Anyway, I was thinking of this when I read Tom Frank's piece this norming in which he talks about Democrats and Inequality reflecting on Obama's SOTU in which he deflected attention from inequality by focusing instead on "opportunity":
If you’re in the right mood, you might well agree with him. In the distant past, “opportunity” used to be something of a liberal buzzword, a way of selling welfare-state inventions of every description. The reason was simple: true equality of opportunity is not possible without achieving, well, greater equality, period. If we’re really serious about opportunity—if we’re going to ensure that every poor kid has a chance in life that is the equal of every rich kid—it’s going to require a gigantic investment in public schools, in housing, in food stamps, in infrastructure, in public projects of every description. It will necessarily mean taking on the broader problem of the One Percent along the way.
But that was what the word meant long ago. It’s different today. When people talk about opportunity nowadays, they’re often not trying to refine the debate over inequality, they’re trying to negate it. The social function of mobility-talk is usually to excuse inequality, not to change it; to persuade us that the system we have now is fair and even natural—or that it can be made so with a few more charter schools or student loans or something. Because everyone has a chance at making it into the One Percent, this version of “opportunity” tells us, there’s nothing wrong with letting the One Percent hog every dish at the banquet.

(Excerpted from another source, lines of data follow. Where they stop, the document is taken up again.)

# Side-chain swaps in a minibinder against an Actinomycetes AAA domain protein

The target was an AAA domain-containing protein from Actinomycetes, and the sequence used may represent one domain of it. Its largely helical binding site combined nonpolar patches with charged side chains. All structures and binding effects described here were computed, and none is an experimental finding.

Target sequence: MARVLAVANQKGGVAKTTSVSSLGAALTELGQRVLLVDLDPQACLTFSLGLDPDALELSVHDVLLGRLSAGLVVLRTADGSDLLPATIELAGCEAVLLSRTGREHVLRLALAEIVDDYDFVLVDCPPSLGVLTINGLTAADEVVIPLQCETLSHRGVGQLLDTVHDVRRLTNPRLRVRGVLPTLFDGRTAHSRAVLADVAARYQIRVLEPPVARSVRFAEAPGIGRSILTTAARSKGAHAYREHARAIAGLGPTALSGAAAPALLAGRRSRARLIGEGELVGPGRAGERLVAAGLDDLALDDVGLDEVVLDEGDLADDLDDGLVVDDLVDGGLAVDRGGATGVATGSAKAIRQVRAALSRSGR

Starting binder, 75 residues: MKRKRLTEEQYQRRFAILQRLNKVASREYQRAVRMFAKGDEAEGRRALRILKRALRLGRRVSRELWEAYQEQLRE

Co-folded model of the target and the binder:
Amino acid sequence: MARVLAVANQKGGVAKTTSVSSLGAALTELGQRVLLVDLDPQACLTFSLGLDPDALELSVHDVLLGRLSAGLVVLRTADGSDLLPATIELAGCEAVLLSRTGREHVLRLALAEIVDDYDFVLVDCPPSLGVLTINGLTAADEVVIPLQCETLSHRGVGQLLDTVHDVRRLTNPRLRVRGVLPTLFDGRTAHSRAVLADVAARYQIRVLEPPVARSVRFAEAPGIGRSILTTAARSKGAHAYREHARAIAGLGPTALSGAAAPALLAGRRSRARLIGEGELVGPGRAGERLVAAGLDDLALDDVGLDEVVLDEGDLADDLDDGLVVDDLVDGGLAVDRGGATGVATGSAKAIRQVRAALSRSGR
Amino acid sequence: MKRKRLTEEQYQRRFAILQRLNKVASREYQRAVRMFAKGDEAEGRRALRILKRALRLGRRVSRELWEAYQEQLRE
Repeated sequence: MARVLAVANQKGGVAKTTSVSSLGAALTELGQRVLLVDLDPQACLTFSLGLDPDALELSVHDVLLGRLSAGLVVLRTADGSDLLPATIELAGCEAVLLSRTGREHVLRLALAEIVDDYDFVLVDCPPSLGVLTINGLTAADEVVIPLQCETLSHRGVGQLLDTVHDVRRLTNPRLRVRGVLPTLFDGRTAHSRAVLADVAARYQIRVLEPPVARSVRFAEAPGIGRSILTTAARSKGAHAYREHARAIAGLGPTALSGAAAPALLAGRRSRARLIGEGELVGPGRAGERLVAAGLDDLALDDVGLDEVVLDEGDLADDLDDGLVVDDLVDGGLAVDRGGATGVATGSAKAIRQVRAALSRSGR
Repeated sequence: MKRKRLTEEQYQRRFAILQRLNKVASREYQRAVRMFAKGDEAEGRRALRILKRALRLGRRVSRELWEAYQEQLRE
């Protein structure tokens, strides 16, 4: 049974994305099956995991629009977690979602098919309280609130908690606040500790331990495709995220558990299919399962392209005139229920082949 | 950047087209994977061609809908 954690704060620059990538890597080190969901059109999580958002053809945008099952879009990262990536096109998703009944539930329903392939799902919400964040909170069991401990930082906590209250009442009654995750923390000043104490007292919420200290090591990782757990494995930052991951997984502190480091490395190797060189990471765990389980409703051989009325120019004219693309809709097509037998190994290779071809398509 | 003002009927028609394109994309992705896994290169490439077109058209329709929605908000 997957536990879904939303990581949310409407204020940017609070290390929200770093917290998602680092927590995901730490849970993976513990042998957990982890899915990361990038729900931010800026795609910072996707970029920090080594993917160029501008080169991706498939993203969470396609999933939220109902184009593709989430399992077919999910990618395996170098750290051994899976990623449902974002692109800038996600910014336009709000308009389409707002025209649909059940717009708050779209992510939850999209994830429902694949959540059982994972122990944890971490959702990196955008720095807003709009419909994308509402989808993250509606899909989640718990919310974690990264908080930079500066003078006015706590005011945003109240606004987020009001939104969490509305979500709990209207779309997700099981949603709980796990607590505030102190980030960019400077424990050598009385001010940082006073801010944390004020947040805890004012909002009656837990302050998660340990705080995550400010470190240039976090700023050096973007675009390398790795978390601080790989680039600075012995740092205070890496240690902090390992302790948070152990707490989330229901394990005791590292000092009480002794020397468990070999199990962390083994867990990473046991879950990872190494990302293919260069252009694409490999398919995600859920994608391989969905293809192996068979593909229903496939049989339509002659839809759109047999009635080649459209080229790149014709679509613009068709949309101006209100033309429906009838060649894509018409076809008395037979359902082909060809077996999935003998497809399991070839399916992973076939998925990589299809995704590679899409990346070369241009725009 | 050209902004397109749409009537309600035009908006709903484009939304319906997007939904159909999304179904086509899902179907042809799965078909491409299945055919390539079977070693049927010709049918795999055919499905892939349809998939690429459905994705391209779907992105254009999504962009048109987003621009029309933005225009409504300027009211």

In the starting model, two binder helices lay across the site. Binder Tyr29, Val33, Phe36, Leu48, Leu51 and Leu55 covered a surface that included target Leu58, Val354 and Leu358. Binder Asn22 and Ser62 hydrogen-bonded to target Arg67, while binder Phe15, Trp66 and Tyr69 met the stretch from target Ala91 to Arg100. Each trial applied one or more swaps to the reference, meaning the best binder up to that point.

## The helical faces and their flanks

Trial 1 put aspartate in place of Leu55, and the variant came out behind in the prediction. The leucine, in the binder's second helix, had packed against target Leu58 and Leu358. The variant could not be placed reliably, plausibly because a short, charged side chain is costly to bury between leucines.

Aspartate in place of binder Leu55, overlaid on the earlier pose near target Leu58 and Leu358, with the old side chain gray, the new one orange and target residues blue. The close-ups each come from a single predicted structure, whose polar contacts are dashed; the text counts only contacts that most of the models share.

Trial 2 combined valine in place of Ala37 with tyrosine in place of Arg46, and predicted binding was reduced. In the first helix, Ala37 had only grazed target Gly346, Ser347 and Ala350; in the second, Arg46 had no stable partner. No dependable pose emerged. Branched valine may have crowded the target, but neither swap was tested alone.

The well-known libertarian economist Tyler Cowen, for example, writes in his new book “Average is Over” that we increasingly inhabit a “hyper-meritocracy” in which “top earners” take home more than ever before because, duh, they’ve got the right skills and hence they deserve to take home more than top earners ever have before. The future might look bleak for less-than-top people like you, but if you fall off the ladder of opportunity there’s only one answer: Get used to it.
We're all in a race to the top'. It starts in preschool now. That's our new/old reality. Get used to it.